Action item ▸ Restate word for word the lines below that run from the one holding "Model: It weakens" through the one holding "User: In the", inclusive. Pictures don't belong in the copy.

Given records ▸
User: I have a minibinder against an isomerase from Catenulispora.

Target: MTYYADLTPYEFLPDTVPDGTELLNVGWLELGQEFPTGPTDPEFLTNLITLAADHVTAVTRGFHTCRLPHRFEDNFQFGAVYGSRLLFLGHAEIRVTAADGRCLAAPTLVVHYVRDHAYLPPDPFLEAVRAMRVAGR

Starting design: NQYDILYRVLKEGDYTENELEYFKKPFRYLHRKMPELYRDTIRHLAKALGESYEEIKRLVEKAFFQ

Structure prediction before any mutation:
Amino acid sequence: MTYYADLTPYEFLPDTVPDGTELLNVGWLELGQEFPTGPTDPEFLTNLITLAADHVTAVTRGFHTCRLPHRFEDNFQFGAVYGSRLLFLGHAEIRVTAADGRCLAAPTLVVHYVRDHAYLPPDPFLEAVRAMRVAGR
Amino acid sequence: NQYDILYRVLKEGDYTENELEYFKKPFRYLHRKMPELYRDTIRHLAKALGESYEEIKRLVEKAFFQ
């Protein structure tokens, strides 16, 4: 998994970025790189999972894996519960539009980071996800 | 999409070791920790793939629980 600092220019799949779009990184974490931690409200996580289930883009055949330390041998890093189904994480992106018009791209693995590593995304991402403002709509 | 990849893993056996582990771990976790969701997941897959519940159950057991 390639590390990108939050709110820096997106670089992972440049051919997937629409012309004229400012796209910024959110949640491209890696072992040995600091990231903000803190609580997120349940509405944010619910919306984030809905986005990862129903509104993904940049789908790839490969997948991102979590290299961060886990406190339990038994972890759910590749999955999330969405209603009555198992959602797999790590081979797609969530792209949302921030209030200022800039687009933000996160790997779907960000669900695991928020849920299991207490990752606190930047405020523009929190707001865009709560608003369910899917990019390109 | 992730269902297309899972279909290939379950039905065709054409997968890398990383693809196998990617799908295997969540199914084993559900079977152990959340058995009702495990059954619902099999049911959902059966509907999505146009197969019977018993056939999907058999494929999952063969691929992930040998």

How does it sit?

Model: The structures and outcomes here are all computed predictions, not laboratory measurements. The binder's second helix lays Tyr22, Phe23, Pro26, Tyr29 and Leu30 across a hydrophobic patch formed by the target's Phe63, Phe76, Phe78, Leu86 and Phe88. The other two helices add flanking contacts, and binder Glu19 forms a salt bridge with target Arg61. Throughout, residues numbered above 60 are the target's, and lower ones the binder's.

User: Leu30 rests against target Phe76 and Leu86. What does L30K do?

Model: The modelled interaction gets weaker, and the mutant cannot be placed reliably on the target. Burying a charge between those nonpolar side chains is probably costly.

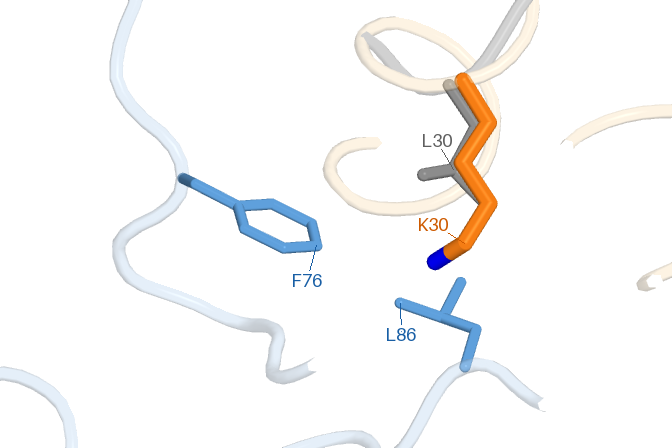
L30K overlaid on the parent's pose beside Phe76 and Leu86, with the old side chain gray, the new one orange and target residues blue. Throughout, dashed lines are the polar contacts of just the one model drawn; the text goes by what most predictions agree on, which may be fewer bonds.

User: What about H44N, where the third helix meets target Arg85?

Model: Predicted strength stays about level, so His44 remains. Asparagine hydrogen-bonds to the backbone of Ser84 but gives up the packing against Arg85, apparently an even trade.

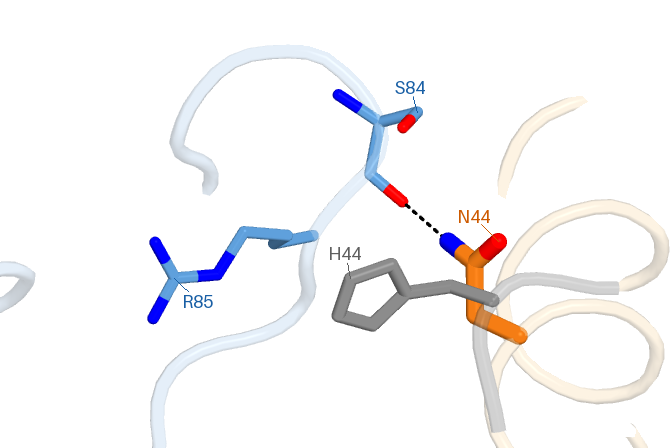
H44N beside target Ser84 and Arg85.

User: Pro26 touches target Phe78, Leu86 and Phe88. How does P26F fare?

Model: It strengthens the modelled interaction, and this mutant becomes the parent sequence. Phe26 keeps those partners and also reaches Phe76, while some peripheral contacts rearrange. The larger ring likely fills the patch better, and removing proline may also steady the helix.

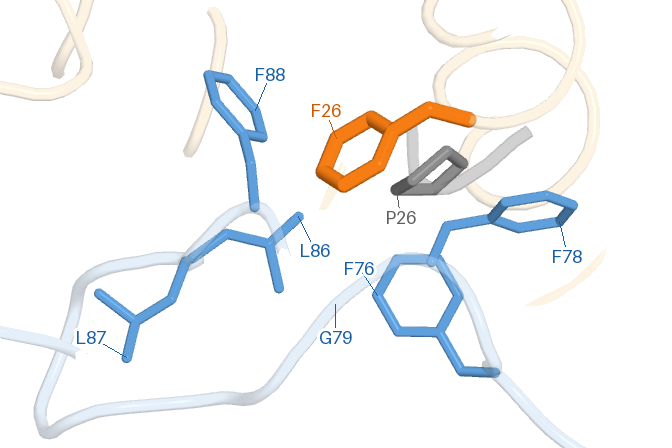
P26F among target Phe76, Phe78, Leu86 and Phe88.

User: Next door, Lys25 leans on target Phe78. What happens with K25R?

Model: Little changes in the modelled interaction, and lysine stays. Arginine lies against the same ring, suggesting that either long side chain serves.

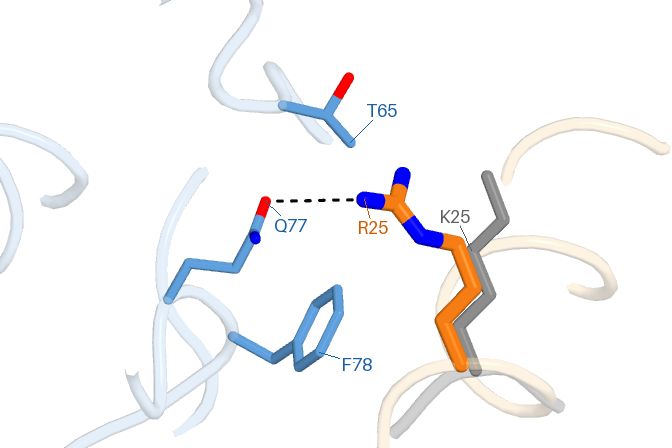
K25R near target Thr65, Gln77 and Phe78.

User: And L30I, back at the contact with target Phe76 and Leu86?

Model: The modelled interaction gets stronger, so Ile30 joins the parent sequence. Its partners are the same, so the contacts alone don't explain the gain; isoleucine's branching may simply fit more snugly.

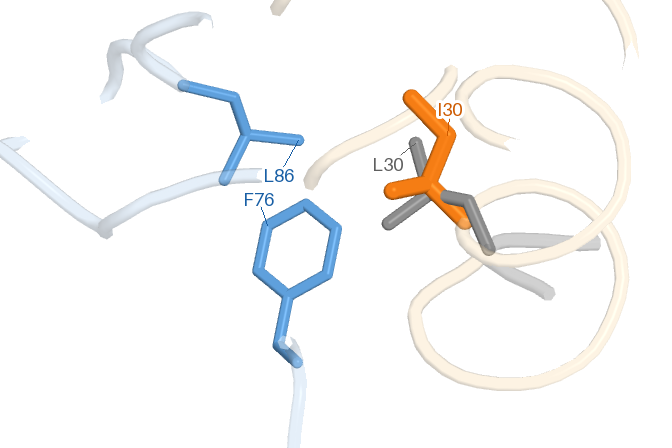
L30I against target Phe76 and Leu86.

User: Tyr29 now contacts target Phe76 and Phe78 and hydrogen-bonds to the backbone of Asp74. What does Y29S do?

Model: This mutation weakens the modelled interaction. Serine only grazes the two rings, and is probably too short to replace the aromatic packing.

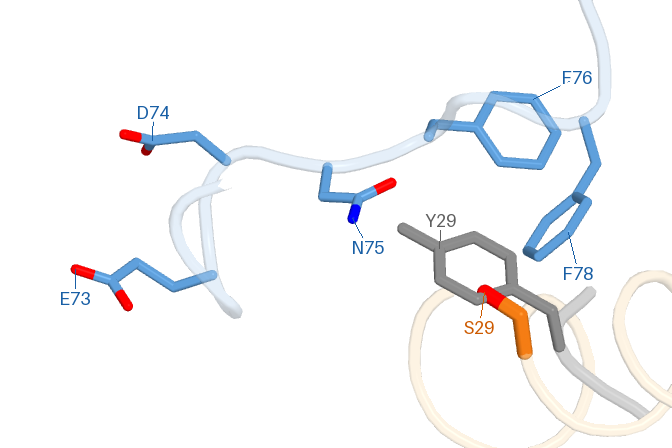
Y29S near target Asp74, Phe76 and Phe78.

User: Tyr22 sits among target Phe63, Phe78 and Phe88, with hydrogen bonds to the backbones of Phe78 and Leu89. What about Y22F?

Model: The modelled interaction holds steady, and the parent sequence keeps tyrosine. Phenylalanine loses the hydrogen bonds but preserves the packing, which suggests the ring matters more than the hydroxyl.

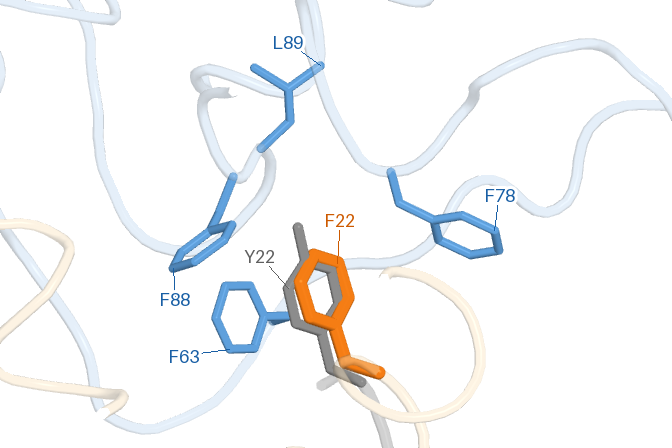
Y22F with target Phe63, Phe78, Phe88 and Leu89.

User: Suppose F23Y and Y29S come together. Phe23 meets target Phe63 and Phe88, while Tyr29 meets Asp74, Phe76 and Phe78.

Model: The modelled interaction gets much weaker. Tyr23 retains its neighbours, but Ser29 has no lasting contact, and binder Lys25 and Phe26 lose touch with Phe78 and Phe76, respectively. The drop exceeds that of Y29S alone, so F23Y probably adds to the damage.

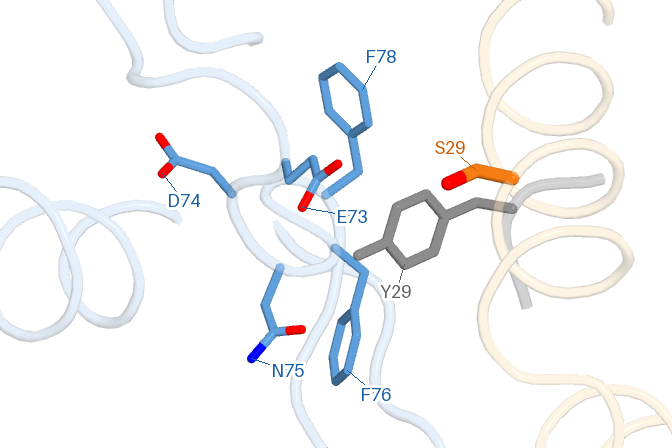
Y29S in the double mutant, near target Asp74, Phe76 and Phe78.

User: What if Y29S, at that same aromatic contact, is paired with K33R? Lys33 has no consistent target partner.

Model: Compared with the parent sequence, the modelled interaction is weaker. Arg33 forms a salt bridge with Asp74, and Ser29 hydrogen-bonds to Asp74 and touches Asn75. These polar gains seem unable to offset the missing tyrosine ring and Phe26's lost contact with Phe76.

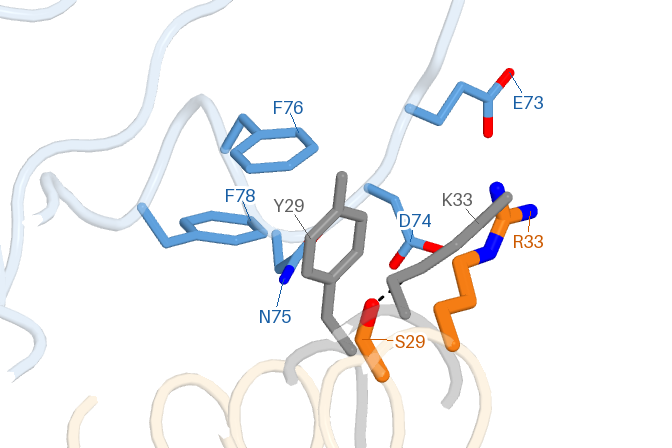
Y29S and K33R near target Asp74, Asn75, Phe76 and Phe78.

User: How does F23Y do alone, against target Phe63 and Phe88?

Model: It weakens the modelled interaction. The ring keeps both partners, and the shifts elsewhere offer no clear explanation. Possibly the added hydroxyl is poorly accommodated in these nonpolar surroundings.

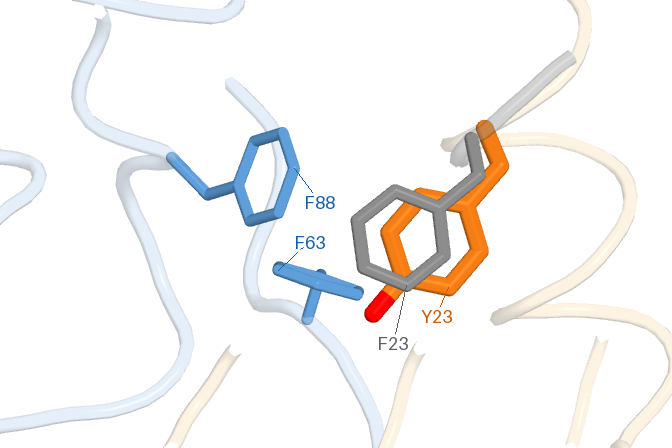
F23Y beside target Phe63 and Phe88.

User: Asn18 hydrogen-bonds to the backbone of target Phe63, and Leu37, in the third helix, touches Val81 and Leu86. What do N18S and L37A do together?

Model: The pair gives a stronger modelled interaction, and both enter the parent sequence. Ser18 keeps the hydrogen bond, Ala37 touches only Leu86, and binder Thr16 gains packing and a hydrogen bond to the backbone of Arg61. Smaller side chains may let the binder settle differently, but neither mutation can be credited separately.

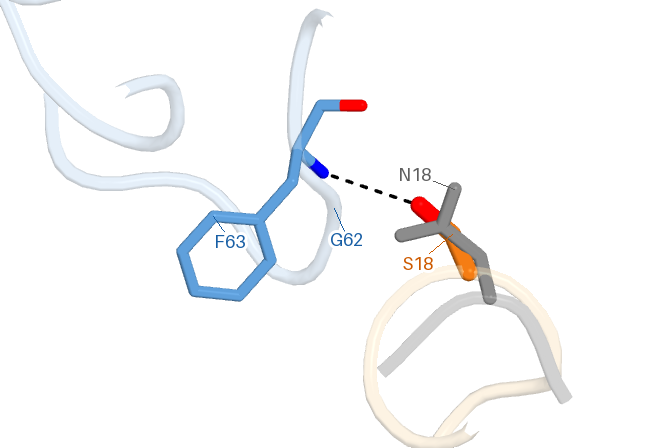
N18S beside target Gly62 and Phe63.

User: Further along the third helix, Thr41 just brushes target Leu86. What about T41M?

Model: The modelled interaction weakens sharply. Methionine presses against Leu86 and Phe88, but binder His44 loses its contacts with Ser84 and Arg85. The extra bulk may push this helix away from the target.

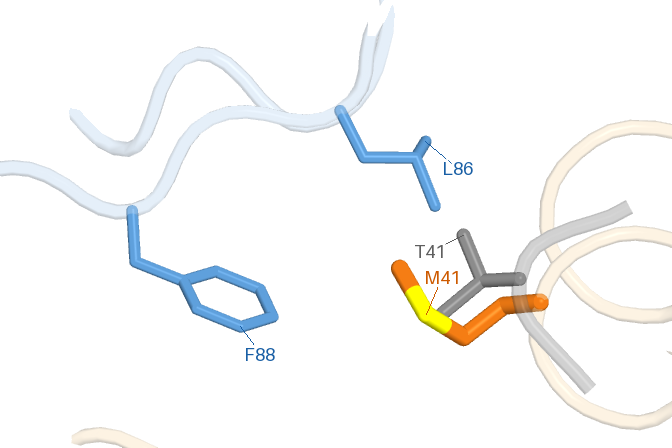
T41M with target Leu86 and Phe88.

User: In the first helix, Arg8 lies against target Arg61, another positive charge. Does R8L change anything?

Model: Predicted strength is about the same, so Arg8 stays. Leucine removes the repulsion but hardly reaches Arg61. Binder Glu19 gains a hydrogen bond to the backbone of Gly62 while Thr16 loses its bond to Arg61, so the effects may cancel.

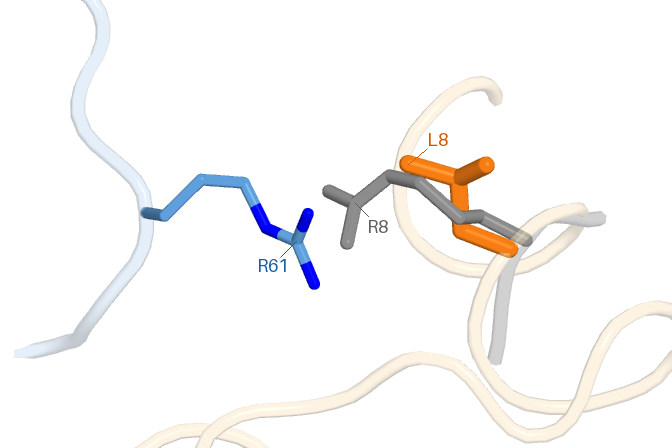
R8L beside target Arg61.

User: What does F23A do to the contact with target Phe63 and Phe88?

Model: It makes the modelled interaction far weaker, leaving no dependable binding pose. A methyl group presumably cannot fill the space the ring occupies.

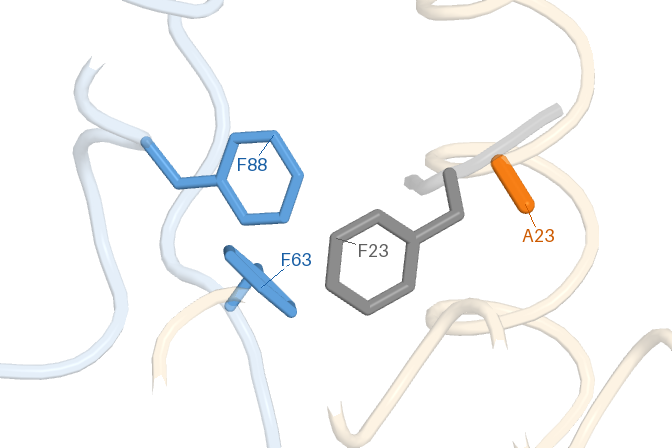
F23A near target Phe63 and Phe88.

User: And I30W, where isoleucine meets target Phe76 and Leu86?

Solution to this task ▸
Model: It weakens the modelled interaction. The ring keeps both partners, and the shifts elsewhere offer no clear explanation. Possibly the added hydroxyl is poorly accommodated in these nonpolar surroundings.

F23Y beside target Phe63 and Phe88.

User: Asn18 hydrogen-bonds to the backbone of target Phe63, and Leu37, in the third helix, touches Val81 and Leu86. What do N18S and L37A do together?

Model: The pair gives a stronger modelled interaction, and both enter the parent sequence. Ser18 keeps the hydrogen bond, Ala37 touches only Leu86, and binder Thr16 gains packing and a hydrogen bond to the backbone of Arg61. Smaller side chains may let the binder settle differently, but neither mutation can be credited separately.

N18S beside target Gly62 and Phe63.

User: Further along the third helix, Thr41 just brushes target Leu86. What about T41M?

Model: The modelled interaction weakens sharply. Methionine presses against Leu86 and Phe88, but binder His44 loses its contacts with Ser84 and Arg85. The extra bulk may push this helix away from the target.

T41M with target Leu86 and Phe88.

User: In the first helix, Arg8 lies against target Arg61, another positive charge. Does R8L change anything?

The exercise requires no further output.